On 16 October, Alain Mabanckou will be a guest at the Department of Romance Studies as part of the Transnational Graz Literature Days World Word Traveller, in conversation with Andrea Renker and Verena Richter. Alexandra Marics will provide the translation. Admission is free and open to the public.
About the author
Alain Mabanckou (*1966 in Pointe-Noire, Republic of Congo), poet, novelist and essayist, is one of the most important voices in contemporary French-language literature. After studying law in Brazzaville, Nantes and Paris, he initially worked as a lawyer before devoting himself entirely to literature and writing. He became internationally recognised with award-winning novels such as Broken Glass (Verre cassé, 2005), Porcupine Memoirs (Mémoires de porc-épic, 2006) and Black Bazar (2009). He lives in the USA, where he teaches as a professor in the Department of French and Francophone Studies at the University of California in Los Angeles.
Talk and reading
With verve, the texts of Alain Mabanckou, world traveller and connoisseur of literatures, traverse a transcontinental interspace in which meanings shift where political boundaries remain elsewhere. Deeply rooted in the narrative traditions of his native country, Mabanckou's novels reach beyond the local where they combine a response to the colonial gaze with an ironic and humorous blending of global cultural traditions.

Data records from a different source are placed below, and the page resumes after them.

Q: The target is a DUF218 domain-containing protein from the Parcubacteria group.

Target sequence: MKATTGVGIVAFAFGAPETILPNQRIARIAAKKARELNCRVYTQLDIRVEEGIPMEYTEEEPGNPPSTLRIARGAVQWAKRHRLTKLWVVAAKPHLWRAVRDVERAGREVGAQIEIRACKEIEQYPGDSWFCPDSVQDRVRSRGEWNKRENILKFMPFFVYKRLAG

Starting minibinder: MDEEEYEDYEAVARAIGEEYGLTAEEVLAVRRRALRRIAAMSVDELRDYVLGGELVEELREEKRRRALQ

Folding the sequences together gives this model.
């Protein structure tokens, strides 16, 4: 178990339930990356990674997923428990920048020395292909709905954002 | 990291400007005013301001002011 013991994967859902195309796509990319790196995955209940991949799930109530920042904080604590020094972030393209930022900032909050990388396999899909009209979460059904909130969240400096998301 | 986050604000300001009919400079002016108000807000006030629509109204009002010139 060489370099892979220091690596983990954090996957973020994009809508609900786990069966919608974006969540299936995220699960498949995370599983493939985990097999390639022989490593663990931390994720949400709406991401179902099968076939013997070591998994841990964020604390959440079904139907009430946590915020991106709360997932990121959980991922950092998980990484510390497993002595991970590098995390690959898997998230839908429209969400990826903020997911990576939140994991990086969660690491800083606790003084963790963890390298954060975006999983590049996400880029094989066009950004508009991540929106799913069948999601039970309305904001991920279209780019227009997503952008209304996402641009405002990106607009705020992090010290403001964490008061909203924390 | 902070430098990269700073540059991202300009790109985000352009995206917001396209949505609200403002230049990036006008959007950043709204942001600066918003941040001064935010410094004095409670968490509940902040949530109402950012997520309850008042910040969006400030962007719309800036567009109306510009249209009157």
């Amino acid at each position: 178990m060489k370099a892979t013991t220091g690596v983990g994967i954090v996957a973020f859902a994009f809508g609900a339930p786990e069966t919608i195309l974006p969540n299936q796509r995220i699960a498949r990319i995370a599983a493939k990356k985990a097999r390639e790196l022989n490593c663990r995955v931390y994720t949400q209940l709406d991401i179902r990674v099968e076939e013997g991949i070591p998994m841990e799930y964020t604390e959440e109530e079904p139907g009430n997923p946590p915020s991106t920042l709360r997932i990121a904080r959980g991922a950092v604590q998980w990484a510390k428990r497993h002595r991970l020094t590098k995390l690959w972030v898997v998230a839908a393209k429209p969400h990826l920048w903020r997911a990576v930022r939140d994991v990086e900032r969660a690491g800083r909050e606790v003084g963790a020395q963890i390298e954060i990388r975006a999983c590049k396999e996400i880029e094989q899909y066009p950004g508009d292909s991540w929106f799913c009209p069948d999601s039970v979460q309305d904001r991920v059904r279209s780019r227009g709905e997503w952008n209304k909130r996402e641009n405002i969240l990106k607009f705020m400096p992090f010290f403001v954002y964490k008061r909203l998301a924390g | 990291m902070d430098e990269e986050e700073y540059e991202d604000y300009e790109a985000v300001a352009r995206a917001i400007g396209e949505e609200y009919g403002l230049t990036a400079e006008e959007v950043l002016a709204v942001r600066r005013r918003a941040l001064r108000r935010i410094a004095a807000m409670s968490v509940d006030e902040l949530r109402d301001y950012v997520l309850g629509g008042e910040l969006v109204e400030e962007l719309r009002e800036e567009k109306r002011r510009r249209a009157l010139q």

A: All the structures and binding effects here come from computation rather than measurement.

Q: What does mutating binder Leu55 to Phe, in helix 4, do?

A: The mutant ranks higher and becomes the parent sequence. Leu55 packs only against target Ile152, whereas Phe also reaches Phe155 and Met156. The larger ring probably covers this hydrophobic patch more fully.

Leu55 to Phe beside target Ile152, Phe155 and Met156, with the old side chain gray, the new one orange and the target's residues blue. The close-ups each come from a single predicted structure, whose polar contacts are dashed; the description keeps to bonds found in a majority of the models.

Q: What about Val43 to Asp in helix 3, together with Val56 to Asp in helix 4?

In doing so, the author overwrites established patterns and narratives and stretches the boundaries of conventional novel grammar, for example when narratives consist of a single sentence and he incorporates intertextual traces of literatures from all over the world into his stories in postmodern density, without disturbing the immediate pleasure of reading them. In this way, Mabanckou opens up imaginary spaces in which literatures and cultures are arranged horizontally and in which narrative voices and forms experience a transnational equality.